▸ Exercise requirements
For this exercise, return exactly the lines of the material below that begin at the one with "Consider Y31R with" and stop after the one with "## 2. Y42I and D48Y".

▸ Records for processing
--- START ---

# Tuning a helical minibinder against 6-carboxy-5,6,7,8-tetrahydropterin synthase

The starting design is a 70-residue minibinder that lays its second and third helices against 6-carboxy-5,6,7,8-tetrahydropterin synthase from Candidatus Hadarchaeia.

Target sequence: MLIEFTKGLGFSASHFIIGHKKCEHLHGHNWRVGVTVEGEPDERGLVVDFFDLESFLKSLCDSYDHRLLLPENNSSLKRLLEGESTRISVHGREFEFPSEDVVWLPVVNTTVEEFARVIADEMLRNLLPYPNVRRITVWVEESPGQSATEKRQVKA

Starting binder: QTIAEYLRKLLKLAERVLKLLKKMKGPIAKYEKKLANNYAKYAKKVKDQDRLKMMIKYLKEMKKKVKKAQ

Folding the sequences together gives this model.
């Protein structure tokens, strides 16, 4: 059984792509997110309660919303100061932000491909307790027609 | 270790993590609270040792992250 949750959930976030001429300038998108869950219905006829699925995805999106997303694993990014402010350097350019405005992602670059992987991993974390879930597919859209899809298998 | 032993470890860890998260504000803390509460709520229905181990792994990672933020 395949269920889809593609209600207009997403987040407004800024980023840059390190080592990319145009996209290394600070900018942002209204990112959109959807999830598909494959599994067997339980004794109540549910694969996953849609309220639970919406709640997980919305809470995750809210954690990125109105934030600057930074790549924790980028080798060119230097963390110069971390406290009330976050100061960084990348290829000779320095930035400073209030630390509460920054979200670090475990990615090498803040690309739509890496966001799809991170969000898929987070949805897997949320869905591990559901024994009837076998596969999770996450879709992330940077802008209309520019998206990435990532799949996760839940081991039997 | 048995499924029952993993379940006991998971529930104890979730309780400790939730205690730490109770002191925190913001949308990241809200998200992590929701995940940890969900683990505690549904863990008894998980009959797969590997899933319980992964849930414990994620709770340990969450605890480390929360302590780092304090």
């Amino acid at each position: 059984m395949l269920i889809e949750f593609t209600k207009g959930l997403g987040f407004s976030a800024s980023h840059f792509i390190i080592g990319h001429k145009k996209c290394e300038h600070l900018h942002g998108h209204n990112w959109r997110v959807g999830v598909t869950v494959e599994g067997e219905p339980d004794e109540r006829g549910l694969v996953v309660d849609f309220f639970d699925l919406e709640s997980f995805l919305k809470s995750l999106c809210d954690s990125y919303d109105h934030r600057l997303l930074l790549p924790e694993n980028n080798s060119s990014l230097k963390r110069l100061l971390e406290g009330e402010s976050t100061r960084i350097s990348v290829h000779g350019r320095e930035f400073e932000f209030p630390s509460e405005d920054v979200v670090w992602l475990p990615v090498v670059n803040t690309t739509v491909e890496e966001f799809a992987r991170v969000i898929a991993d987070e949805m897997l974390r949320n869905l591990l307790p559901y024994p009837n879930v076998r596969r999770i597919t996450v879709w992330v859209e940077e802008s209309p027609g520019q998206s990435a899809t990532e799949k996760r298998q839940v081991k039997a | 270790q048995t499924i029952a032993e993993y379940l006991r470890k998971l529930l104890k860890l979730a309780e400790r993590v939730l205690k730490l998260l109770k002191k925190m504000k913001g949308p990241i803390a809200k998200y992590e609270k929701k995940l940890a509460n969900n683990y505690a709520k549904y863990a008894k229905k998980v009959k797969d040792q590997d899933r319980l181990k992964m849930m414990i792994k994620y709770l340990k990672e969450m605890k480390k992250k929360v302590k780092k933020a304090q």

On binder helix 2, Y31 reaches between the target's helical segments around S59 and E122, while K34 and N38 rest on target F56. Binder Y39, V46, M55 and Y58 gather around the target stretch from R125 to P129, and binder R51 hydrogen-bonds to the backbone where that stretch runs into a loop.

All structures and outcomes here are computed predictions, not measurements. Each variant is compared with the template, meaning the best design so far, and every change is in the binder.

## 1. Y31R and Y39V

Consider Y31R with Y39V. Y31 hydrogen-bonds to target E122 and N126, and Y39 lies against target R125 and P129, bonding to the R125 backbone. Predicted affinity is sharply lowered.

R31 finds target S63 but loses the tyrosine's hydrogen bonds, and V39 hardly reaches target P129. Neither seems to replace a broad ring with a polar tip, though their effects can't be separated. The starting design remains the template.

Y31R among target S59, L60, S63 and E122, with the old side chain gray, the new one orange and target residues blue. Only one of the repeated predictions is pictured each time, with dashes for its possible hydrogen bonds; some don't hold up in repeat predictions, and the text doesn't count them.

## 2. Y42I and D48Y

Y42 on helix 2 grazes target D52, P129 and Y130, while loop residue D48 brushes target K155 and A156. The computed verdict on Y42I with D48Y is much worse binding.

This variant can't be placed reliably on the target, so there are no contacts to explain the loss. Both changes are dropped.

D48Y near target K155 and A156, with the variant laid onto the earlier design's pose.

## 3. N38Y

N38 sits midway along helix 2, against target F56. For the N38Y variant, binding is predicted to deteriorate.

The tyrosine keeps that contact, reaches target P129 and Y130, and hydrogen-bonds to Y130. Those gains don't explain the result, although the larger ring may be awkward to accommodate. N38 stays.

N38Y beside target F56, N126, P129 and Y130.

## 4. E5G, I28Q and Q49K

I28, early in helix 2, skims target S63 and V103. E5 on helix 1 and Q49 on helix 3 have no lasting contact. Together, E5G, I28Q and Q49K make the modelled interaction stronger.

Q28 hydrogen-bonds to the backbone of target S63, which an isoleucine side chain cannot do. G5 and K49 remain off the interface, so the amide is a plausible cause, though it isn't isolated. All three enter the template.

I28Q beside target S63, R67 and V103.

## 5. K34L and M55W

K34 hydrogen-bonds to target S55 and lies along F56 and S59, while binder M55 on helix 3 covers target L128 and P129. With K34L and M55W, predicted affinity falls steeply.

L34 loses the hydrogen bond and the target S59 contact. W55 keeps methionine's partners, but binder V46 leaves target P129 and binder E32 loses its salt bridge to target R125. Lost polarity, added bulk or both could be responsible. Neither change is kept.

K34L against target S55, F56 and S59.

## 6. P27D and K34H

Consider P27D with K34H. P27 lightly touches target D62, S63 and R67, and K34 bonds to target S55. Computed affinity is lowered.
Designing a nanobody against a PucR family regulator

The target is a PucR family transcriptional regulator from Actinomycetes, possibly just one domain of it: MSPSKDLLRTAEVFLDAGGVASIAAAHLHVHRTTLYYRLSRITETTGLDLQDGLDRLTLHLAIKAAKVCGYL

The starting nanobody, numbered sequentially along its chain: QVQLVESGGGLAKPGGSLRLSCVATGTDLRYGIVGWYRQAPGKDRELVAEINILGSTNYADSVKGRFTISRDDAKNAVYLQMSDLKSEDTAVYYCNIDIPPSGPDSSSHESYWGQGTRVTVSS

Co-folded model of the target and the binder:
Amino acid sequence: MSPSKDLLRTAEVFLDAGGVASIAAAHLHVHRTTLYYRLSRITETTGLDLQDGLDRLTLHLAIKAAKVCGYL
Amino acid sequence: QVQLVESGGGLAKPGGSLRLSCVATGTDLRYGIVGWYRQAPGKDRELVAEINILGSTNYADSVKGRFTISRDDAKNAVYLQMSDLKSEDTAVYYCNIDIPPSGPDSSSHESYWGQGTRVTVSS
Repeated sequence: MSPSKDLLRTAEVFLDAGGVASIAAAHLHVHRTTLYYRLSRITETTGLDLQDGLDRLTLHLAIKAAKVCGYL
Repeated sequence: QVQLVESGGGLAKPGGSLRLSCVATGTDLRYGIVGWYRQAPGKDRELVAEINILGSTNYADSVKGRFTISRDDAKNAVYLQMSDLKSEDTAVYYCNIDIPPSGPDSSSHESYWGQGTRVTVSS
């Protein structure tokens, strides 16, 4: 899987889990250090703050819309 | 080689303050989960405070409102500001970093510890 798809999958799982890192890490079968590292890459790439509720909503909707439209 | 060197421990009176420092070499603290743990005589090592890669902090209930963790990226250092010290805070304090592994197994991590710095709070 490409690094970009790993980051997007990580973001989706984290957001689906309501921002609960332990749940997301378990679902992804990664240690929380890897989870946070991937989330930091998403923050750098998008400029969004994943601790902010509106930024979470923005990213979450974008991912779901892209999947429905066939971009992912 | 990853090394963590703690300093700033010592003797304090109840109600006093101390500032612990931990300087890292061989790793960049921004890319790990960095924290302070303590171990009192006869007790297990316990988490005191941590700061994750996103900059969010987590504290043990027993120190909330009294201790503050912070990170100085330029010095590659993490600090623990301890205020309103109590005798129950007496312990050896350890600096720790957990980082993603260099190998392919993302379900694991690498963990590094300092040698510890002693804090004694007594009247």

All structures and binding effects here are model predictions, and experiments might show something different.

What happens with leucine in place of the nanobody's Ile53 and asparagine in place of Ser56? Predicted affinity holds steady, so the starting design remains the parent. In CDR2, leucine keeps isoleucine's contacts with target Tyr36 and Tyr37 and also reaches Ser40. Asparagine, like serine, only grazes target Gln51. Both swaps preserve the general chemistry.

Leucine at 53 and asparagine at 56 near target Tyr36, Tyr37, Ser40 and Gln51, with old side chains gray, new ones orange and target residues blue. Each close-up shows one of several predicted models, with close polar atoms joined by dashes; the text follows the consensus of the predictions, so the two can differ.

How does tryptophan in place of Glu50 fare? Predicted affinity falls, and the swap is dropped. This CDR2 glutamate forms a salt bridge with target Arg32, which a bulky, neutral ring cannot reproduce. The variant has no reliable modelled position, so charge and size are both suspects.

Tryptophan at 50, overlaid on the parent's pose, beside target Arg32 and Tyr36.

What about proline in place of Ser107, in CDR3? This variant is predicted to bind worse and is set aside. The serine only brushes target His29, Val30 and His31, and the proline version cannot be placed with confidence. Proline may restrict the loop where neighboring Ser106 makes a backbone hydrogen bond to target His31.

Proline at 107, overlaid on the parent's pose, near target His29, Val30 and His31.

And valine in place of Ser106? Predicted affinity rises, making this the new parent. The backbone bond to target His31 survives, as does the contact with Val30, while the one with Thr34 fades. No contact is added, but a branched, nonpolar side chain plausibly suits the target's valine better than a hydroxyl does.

--- END ---

▸ Answer section
Consider Y31R with Y39V. Y31 hydrogen-bonds to target E122 and N126, and Y39 lies against target R125 and P129, bonding to the R125 backbone. Predicted affinity is sharply lowered.

R31 finds target S63 but loses the tyrosine's hydrogen bonds, and V39 hardly reaches target P129. Neither seems to replace a broad ring with a polar tip, though their effects can't be separated. The starting design remains the template.

Y31R among target S59, L60, S63 and E122, with the old side chain gray, the new one orange and target residues blue. Only one of the repeated predictions is pictured each time, with dashes for its possible hydrogen bonds; some don't hold up in repeat predictions, and the text doesn't count them.

## 2. Y42I and D48Y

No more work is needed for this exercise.